The system does seem a little taxed, but I'm just chalking it up to trying to serve too much from too old a box. The problem I'm curious about is the ftpd, however. All requests take a little bit, but ftp is rediculous. A connection is made quickly, but the login prompt doesn't appear for a seeminly random length of time afterward. Sometimes it's immediate, and sometimes it's twenty seconds later. It just doesn't seem like it should take that long, considering what little the server is doing otherwise.

In xinetd, I put the nice variable for ftpd back to zero, but that didn't seem to change anything. I dunno. Any suggestions to fix it, or at least a little insight to what's going on?

Thanks,
Andre
 
How about telnet? Same problem?
If so..check your reverse zones.
How many users for email? Do you have shell
accounts? Run top for a while (this will eat resources)
and take a look at mem use and processor overhead.
If you are consistently over 1.0(cpu util) some tasks
will have to wait for their timeslice.

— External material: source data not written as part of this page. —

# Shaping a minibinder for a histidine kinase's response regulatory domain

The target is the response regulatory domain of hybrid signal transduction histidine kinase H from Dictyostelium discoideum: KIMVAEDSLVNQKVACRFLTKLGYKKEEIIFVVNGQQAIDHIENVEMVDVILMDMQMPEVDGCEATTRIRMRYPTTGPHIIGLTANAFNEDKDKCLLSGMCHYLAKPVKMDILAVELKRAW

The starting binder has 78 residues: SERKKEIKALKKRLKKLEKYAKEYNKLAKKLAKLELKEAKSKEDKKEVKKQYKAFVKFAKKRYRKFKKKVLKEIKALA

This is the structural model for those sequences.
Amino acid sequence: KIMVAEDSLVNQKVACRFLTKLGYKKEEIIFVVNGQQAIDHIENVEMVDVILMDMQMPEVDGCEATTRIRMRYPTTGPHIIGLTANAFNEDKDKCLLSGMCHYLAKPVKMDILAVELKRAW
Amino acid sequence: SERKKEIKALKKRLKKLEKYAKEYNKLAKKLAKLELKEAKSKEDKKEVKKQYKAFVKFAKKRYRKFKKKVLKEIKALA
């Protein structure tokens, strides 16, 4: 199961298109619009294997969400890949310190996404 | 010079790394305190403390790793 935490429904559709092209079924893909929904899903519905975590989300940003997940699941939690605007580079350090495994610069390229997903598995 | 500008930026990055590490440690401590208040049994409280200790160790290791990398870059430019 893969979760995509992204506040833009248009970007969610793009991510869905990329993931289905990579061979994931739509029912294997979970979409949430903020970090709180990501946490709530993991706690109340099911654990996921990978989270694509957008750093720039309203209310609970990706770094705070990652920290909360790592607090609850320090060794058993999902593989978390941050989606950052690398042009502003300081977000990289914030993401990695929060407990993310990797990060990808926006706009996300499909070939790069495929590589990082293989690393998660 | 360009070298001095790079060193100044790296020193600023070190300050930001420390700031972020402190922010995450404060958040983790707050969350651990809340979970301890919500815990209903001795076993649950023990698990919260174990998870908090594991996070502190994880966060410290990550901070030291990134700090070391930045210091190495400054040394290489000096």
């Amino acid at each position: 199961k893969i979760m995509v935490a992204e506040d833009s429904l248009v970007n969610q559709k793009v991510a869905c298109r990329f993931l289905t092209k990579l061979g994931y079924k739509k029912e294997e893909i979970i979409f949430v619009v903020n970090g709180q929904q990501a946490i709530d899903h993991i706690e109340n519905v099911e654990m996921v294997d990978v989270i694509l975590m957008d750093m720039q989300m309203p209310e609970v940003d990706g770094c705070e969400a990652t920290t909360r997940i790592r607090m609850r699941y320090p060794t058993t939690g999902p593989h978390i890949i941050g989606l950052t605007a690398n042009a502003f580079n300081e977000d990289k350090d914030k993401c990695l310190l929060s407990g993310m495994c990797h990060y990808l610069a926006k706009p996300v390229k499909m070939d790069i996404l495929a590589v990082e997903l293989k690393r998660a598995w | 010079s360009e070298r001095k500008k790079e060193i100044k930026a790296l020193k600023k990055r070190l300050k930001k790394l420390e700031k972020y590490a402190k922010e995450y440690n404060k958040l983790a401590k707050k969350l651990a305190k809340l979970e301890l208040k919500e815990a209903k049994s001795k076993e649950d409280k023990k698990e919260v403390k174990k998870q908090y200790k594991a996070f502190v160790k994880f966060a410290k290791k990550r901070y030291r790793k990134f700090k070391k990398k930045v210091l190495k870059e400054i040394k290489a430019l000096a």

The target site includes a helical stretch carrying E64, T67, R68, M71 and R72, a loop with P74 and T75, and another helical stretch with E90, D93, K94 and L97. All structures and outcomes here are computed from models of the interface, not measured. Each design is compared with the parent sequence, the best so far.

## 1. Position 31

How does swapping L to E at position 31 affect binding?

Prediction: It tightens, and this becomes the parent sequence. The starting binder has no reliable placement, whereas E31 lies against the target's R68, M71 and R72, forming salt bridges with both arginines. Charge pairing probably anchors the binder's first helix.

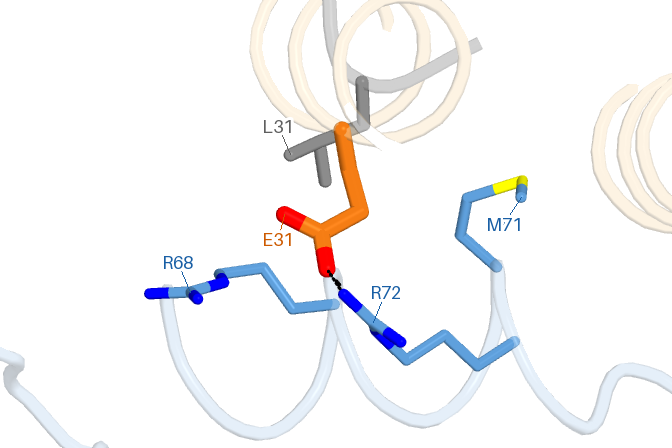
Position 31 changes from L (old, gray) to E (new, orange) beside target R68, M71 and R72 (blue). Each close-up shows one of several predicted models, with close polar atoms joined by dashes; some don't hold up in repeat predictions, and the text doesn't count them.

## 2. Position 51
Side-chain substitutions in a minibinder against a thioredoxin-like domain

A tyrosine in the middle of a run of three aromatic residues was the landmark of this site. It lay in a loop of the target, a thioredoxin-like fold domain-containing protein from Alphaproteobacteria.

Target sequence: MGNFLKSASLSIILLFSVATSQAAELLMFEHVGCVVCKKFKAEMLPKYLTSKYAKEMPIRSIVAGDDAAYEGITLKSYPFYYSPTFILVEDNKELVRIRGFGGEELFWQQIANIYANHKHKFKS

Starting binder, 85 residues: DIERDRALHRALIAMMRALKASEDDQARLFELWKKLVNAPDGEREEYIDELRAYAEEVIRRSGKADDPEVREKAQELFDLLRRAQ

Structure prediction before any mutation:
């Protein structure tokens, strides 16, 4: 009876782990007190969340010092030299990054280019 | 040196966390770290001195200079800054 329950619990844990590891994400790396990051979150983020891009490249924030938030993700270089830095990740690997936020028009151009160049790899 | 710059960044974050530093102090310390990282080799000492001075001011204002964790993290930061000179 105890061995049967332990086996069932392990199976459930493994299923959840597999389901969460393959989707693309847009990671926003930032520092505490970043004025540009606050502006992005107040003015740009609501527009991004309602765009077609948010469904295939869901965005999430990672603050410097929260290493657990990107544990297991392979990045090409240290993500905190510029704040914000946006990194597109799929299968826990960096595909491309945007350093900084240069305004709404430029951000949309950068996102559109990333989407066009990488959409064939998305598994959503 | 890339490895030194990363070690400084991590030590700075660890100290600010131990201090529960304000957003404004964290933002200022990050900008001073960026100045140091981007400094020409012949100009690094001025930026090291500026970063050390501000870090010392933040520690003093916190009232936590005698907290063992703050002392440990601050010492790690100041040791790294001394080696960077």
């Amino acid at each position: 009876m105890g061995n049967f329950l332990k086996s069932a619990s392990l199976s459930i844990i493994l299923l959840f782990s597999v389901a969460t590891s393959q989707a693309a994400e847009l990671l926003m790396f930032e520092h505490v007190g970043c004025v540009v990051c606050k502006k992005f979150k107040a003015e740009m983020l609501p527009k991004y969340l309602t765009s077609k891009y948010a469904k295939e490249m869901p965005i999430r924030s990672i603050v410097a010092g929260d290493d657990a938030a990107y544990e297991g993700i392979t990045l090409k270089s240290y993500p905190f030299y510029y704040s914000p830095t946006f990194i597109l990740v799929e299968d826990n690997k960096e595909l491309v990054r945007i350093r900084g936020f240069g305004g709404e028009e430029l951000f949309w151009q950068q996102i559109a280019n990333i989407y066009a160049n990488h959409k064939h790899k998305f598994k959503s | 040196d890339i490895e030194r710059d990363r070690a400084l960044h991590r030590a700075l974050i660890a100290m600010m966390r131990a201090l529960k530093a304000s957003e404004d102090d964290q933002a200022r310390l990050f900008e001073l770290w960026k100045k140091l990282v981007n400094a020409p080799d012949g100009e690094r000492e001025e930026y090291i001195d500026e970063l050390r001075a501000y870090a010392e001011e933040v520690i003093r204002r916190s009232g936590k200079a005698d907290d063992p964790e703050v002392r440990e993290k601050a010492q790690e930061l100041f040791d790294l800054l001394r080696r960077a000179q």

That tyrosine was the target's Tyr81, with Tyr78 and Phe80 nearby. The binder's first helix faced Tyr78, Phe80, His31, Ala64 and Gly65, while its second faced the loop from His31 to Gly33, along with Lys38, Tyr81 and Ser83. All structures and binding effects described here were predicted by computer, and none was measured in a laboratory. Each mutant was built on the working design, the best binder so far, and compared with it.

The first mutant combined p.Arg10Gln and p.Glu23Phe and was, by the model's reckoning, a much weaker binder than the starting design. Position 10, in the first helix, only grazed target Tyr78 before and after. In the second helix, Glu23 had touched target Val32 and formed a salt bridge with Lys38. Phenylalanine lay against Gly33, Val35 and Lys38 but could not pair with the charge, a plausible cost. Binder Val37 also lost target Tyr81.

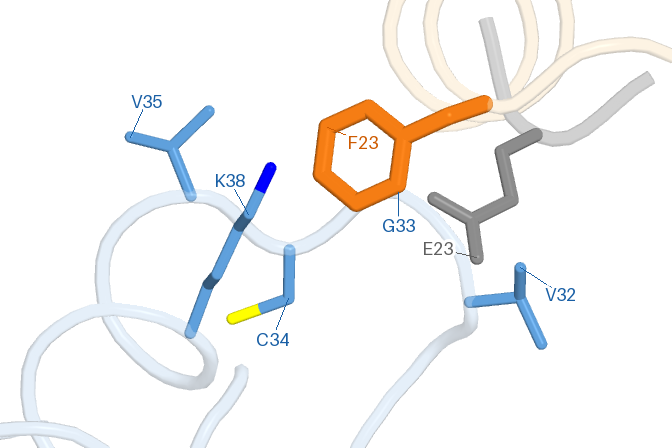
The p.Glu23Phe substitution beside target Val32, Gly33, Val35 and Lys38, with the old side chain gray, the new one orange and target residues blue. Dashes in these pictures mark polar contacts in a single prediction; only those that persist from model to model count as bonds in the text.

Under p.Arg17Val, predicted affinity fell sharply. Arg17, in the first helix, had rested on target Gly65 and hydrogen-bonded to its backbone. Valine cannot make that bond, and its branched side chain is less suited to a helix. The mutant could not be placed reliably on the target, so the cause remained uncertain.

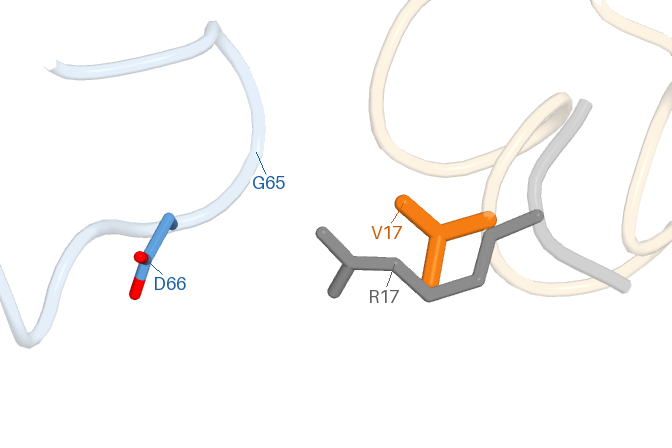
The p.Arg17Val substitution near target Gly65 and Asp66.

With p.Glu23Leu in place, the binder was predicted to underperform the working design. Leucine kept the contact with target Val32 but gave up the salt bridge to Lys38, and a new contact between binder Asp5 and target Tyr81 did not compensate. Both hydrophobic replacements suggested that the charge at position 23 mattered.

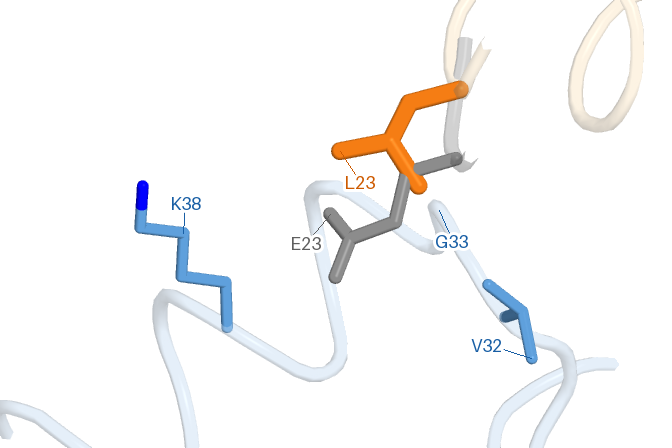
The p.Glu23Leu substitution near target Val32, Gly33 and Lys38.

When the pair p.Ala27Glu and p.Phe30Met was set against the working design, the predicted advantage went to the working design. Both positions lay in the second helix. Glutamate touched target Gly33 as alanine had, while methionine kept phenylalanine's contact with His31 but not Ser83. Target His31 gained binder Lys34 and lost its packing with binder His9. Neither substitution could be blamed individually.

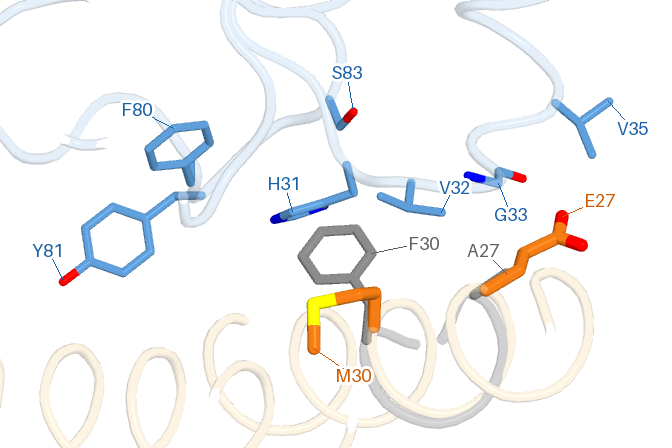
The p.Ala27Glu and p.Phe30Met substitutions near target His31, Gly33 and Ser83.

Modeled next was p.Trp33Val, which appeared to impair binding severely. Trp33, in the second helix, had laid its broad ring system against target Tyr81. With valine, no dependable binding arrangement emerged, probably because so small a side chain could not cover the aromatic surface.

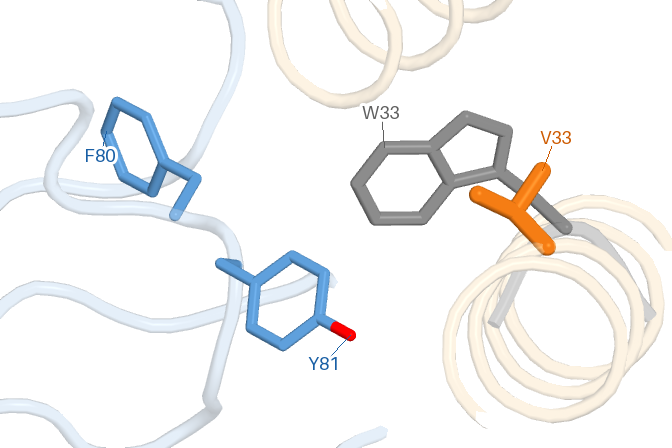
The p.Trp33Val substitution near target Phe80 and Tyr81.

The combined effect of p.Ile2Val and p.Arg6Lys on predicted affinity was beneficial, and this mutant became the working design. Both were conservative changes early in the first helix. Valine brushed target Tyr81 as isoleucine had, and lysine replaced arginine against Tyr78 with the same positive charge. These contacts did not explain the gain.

This will slow things down. Are you swapping? This will really slow
things down..with 128 megs RAM you should not be.
I have ussed a 32 mb 586 for verything but ftp and
it is fairly responsive, with over 50 mail users.
(closed relay)
Traffic shaping: in periods of high traffic with
some traffic shaping schemes, some types of ip traffic
can be adversely affected.
(cisco fair-queue for example and FIFO)
 
That other response may be making this all too complicated. Try this: on your Redhat 7.1 machine (the one you're ftp'ing into) put an
entry in the /etc/hosts file for the machine you are ftp'ing FROM. Give it the IP address and host name. That usually causes ftp and telnet to respond immediately.

That little trick has solved many a connection headache. I believe the problem stems from the ftp server host doing due dilligence with authentication and takes a long time to determine that the requesting host is NOT denied. It may time out trying a DNS or NIS lookup.

If you understand the /etc/nsswitch.conf file, check there. Perhaps you have DNS or NIS listed when you don't actually use them on your network. That can hang a verification/authentication query.

 
Thank you both for the help. It turned out to be a problem with xinetd's logging, but I wouldn't have figured that out without your help.
I'm curious now, however. Is there a way to stop swapping? I've never even considered trying.

Andre
 
No. Linux is very fast because it minimalizes the use
of virtual memory(disk). If you WERE swapping that would
be something that needs to be addressed by finding out
where the memhog was. Otherwise having that disk space to page to is a necessity.

WW:
DNS is the de facto means of resolving host names on the internet not localhost files.
DNS was invented to get away from the kind of situation you are describing. It is better to fix a potential
DNS issue, than avoid it by adding a local host designator.
Some services are not really compatible with file based
lookups(smtp mta's for one). It is not advisable to have several different resolution schemes in place if one
will suffice.
The post was intended as a checklist of things that could possibly be wrong, and to check, not a serious suggestion of multiple problems.